The sequestration cuts that went into effect today are not just impacting the defense industry – they’re going to make it that much harder for college students to obtain and pay off their federal loans.
A White House report released today found that the sequestration cuts will result in an 8.2 percent across-the-board program cut for many college funding programs, including federal work-study programs and the Supplemental Education Opportunity Grant, which provides need-based grants to lower-income students pursuing postsecondary degrees. Pell Grants for fiscal year 2013 will be protected from the cuts, however.
Education Secretary Arne Duncan warned about the potential cuts during a White House briefing on Wednesday, noting that the cuts will impact lower- and middle-class students the most.
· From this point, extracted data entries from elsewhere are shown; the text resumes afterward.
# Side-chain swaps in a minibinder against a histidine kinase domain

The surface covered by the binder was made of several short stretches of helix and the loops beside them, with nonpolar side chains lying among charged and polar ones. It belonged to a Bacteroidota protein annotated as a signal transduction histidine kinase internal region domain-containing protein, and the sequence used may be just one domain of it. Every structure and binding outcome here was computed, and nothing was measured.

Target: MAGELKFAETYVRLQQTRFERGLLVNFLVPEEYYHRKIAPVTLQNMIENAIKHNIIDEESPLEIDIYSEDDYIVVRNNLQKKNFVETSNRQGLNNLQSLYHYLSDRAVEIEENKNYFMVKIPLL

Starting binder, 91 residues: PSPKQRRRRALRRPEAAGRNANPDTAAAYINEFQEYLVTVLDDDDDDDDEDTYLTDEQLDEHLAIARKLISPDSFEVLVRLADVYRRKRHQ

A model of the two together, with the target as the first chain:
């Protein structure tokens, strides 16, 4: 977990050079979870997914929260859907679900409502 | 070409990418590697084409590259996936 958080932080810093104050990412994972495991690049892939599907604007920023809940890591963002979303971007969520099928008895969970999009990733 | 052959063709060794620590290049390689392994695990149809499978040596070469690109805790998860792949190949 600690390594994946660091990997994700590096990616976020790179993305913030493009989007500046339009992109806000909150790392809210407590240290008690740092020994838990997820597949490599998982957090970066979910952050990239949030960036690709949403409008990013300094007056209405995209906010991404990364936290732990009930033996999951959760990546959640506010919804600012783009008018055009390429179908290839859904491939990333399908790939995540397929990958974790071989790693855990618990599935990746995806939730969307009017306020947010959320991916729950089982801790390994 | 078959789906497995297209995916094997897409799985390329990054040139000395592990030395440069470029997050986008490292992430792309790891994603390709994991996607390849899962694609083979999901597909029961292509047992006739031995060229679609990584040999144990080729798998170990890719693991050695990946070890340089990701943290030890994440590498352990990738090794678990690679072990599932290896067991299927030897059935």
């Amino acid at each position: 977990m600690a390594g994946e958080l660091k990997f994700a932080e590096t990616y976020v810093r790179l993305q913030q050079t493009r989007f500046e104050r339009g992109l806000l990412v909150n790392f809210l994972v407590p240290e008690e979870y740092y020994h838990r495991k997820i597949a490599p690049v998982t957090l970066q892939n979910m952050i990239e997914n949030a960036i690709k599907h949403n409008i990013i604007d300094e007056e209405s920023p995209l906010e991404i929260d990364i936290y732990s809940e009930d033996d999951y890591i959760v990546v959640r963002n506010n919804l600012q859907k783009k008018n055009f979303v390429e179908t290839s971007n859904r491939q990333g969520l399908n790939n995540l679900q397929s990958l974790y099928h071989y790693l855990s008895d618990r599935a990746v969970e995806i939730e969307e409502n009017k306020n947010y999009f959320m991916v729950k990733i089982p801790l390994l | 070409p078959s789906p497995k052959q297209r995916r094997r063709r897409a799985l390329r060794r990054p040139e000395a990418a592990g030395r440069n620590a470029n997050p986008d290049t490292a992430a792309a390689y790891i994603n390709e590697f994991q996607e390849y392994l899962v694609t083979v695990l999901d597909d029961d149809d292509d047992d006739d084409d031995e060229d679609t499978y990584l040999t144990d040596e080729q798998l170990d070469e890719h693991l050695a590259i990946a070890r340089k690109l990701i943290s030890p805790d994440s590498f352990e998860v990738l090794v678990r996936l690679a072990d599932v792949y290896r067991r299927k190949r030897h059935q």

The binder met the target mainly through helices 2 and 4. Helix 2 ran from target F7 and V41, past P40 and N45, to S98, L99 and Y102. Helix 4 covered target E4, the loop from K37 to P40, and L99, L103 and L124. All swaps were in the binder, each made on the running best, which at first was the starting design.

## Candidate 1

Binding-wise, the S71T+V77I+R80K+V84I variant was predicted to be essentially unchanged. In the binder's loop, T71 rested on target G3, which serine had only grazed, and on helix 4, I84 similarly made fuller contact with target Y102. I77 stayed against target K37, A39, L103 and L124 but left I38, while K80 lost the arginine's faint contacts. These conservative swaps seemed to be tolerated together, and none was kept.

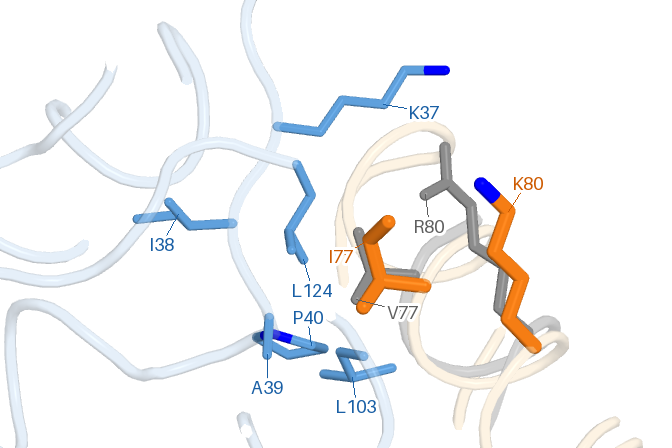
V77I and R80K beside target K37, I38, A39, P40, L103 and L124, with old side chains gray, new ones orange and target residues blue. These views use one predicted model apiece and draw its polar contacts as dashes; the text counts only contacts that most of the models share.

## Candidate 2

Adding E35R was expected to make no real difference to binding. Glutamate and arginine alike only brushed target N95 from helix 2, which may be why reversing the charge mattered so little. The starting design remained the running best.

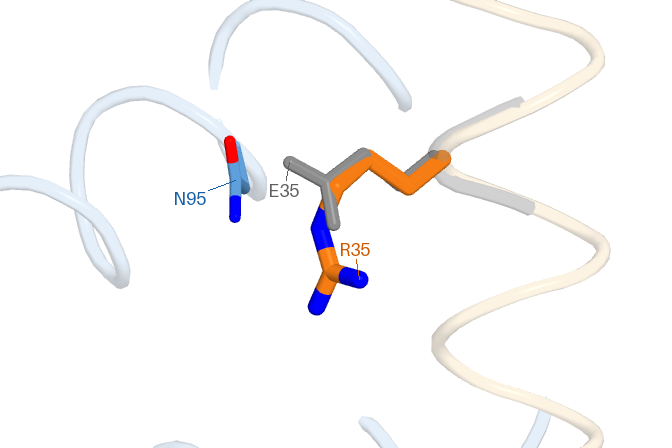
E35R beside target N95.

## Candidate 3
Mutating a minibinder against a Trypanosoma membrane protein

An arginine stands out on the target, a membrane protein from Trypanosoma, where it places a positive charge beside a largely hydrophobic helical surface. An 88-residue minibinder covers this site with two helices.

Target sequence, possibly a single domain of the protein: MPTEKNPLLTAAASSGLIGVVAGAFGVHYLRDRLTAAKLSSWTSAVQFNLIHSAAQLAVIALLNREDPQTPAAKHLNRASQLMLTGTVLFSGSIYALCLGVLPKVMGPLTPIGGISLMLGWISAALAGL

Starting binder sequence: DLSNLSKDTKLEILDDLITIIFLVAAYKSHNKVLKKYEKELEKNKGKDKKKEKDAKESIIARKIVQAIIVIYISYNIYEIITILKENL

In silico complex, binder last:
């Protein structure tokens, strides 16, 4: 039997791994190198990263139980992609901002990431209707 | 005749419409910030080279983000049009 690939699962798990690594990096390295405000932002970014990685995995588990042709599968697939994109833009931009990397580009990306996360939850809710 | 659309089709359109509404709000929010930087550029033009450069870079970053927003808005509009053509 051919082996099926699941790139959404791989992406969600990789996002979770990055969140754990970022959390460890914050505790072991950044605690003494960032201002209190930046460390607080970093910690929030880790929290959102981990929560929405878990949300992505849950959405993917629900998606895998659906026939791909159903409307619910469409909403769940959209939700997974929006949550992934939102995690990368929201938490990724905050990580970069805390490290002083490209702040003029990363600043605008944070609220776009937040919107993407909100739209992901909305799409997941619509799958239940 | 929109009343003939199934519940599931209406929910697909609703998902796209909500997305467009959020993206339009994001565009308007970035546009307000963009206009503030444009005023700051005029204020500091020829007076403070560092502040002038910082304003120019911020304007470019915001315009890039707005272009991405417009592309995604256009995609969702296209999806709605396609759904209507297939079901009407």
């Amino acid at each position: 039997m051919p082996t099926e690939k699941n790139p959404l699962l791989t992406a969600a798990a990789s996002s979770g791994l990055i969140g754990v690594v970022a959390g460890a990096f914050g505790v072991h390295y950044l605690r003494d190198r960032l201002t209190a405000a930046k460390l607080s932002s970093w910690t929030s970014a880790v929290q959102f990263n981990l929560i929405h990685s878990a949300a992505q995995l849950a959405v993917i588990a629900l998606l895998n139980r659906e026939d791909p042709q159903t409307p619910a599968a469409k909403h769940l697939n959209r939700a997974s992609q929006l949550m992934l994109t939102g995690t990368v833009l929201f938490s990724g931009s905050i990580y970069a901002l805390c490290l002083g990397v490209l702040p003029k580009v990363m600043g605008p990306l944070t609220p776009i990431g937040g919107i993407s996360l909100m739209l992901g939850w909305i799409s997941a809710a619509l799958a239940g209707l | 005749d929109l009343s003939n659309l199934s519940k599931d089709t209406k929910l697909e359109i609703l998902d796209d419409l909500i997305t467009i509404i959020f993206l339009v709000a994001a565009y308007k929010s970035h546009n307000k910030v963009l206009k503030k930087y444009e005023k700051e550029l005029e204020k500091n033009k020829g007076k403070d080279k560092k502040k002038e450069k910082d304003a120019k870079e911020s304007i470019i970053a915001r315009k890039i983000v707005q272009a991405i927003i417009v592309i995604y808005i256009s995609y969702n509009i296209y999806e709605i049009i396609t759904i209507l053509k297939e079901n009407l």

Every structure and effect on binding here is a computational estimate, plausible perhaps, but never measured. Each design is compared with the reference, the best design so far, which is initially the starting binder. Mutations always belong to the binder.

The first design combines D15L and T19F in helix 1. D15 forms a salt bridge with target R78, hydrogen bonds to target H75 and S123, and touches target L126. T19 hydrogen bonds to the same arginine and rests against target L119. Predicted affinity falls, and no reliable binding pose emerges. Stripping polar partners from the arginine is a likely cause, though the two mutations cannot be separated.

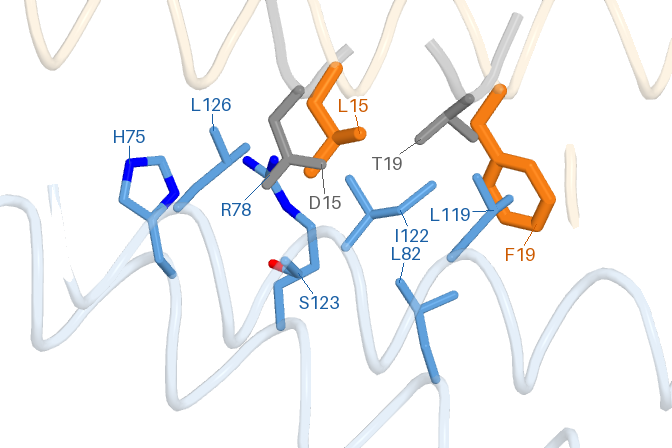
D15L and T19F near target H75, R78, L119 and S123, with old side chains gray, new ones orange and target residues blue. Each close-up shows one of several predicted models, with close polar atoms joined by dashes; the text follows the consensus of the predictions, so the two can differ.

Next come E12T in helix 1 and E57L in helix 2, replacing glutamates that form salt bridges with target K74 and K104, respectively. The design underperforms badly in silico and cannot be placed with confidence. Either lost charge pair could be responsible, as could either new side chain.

“That ($86 million cut) would mean for the fall as many as 70,000 students would lose access to grants and to work-study opportunities,” Duncan said during the briefing. “And if young people lose access to grants and lose access to work-study, my fear… is many of them would not be able to enroll in college, would not be able to go back. And, again, do we want a less-educated workforce?”
In a statement last year, Association of American Universities president Hunter Rawlings warned that the cuts to mandatory spending “would have a terrible short- and long-term impact on the nation’s investments in scientific research and education.”
Federal programs whose grants sustain university research will also be victim to the sequestration cuts. Among the programs affected include the National Science Foundation, the National Institutes of Health, and the National Endowment for the Humanities, which are all expected to face a 7.6 percent across-the-board cut to mandatory spending and an 8.2 percent cut to discretionary spending.
According to the Student Aid Alliance, the federal government has already cut several programs in the past year, including the summer Pell Grant program, the in-school interest exemption for graduate and professional students, and the interest exemption during the ‘grace period’ that allowed students just out of school to get settled before accumulating interest on their loans. Eligibility to the Pell Grant program has already been cut for more than 100,000 students, and limited for hundreds of thousands more.